What If You're Wrong About the Numbers?
"But what if we refactor that service and don't see the 60% incident reduction we projected?"
First, welcome to product work. PMs make bets on features that don't deliver expected results all the time. The answer isn't to stop making the case with data - it's to treat technical investments like any other product bet:
Set clear success metrics upfront - Define both what you're building ("refactor authentication service") and what needle you expect it to move ("reduce login latency from 3s to 400ms, improve trial conversion by 15%"). Make the outcome explicit.

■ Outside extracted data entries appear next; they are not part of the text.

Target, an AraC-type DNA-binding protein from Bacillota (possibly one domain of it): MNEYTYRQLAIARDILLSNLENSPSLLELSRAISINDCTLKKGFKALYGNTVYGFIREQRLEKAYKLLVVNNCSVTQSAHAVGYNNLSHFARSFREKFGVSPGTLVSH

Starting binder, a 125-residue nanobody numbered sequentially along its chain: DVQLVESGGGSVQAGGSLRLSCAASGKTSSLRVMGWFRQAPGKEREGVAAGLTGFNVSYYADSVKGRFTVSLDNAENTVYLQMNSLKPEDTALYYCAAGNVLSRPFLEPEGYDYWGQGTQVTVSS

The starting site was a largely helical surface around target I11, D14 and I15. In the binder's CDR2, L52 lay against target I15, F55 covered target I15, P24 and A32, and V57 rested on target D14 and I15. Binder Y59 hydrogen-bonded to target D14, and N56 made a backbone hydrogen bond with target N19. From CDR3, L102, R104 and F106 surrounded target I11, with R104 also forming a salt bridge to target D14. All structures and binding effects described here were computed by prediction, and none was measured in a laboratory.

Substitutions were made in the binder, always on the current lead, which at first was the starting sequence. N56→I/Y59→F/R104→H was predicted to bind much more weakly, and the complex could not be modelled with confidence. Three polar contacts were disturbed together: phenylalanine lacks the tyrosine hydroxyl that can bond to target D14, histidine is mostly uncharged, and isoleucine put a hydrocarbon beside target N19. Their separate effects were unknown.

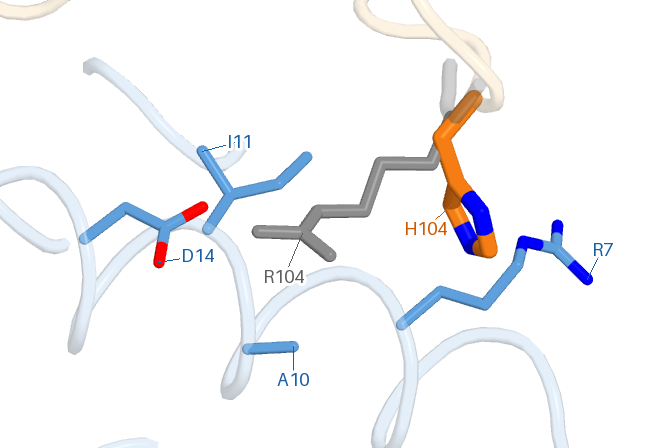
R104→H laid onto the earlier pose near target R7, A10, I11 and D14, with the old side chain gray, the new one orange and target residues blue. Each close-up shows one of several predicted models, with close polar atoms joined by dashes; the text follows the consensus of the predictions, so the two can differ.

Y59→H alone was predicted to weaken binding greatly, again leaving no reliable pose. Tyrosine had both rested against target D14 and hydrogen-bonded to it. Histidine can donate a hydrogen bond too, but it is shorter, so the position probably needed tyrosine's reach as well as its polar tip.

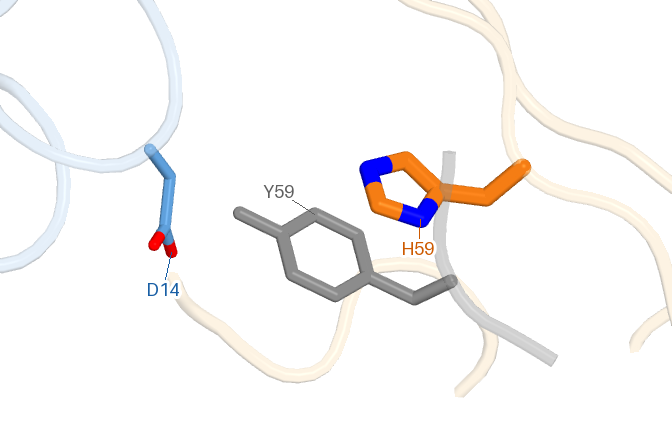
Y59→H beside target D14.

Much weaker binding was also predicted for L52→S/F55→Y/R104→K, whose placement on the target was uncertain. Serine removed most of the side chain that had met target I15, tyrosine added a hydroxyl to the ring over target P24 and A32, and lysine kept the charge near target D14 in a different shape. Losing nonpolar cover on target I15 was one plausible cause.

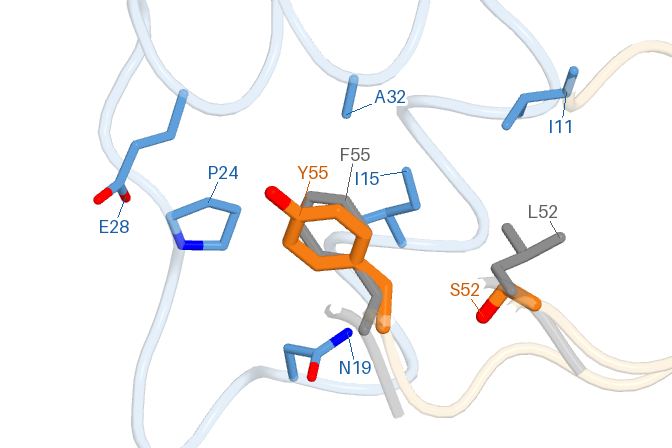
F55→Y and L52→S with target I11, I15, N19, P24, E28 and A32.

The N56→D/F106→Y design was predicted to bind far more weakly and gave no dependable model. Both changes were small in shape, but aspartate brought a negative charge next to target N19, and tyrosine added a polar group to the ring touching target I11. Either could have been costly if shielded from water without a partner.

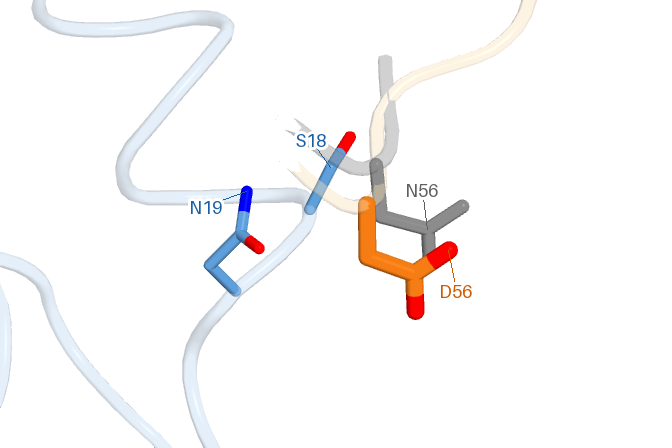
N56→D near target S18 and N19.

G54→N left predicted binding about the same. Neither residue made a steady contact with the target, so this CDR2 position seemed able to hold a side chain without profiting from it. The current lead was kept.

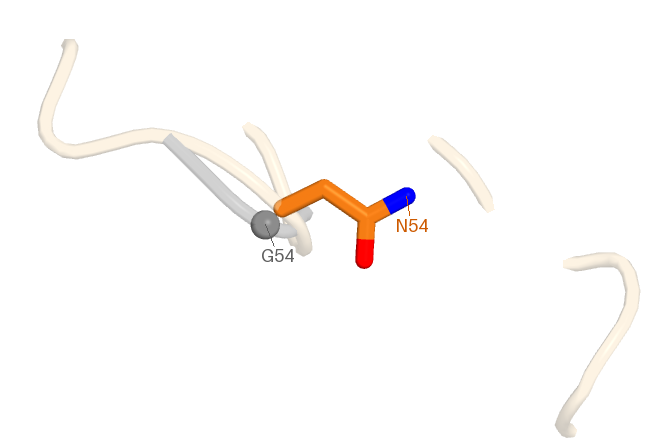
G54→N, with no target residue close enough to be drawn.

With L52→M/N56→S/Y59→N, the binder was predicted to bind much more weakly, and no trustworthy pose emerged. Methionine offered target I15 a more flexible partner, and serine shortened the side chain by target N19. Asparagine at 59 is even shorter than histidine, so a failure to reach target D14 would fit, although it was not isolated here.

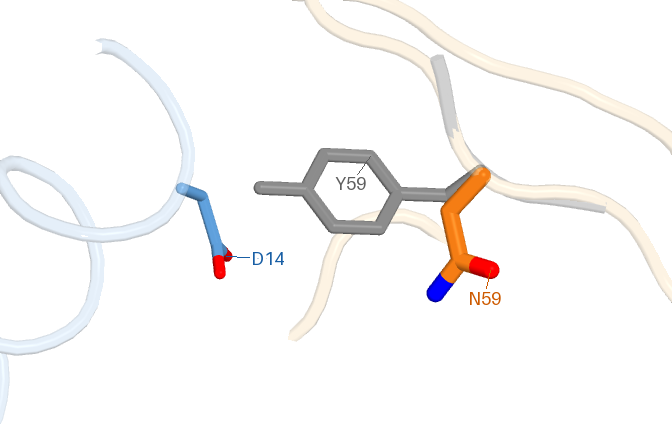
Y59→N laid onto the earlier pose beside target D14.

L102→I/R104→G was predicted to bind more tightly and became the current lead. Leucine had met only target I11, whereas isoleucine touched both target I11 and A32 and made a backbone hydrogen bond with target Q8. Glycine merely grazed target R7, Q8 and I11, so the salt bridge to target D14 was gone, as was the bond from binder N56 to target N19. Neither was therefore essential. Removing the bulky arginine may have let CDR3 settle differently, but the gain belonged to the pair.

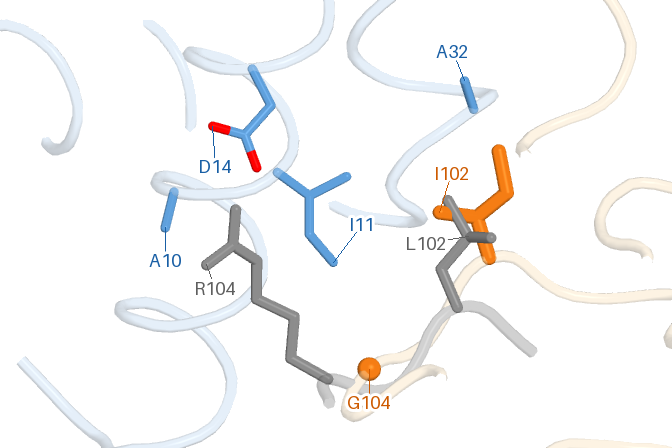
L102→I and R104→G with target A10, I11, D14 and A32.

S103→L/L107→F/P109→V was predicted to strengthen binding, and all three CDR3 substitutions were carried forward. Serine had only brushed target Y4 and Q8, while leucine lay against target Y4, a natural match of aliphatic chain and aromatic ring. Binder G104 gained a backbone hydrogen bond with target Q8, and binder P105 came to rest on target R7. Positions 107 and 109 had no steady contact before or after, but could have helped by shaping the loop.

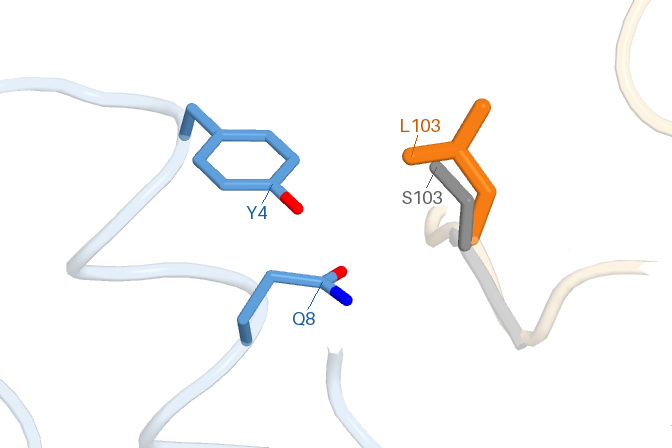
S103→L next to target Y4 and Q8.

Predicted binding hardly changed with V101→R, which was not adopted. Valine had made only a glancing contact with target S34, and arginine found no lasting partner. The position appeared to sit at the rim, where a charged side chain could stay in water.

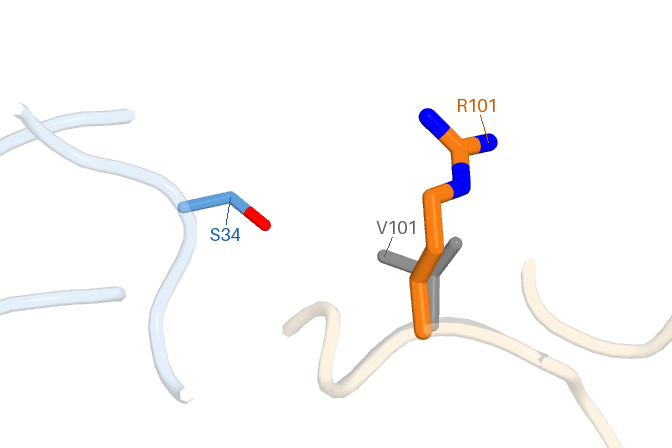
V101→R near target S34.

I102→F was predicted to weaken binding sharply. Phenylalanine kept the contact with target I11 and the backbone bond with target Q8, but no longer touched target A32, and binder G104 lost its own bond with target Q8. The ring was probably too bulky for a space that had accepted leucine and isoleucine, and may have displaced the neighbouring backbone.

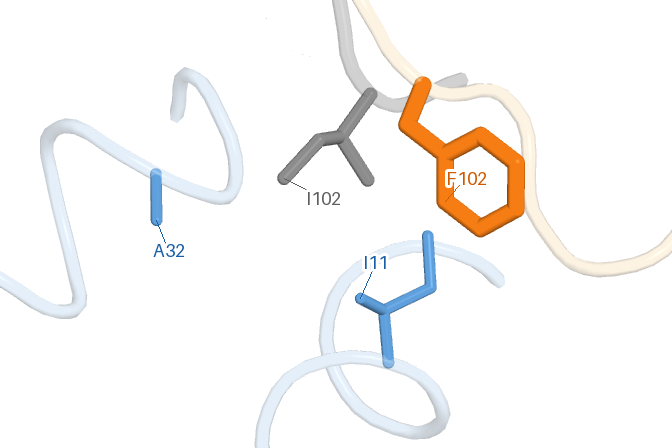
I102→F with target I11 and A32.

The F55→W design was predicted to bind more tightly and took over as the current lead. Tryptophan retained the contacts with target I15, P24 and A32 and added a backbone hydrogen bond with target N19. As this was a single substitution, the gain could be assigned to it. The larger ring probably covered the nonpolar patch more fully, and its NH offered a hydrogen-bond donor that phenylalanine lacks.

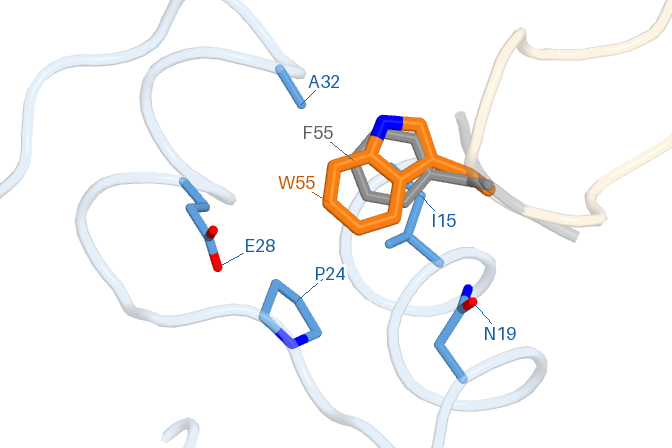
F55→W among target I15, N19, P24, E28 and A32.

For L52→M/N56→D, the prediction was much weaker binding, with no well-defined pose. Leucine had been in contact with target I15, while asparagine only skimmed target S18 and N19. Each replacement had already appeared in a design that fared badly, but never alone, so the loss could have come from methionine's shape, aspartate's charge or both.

Define your measurement period - "We'll measure incident rates over 8 weeks post-deployment" gives you a clear window to evaluate impact without endless ambiguity about when to check results.
Plan to inspect and adapt - If you don't hit your targets, investigate why. Did the refactoring not address the root cause? Were there other variables you didn't account for? What did you learn about the system? This isn't failure - it's how you build better intuition for future technical investments.
Share the learnings - Whether you hit your targets or not, close the loop. "We projected 60% incident reduction, achieved 40%, here's what we learned" builds credibility. Hiding the results or never measuring at all destroys it.
Sometimes you won't have precise numbers before you start. Maybe you're addressing a cascading failure risk that hasn't materialized yet, or modernizing a stack to improve talent attraction. In those cases, get creative with leading indicators:
"This will reduce services with single points of failure from 12 to 3"
"This will give us observability to detect issues 15 minutes earlier based on similar systems"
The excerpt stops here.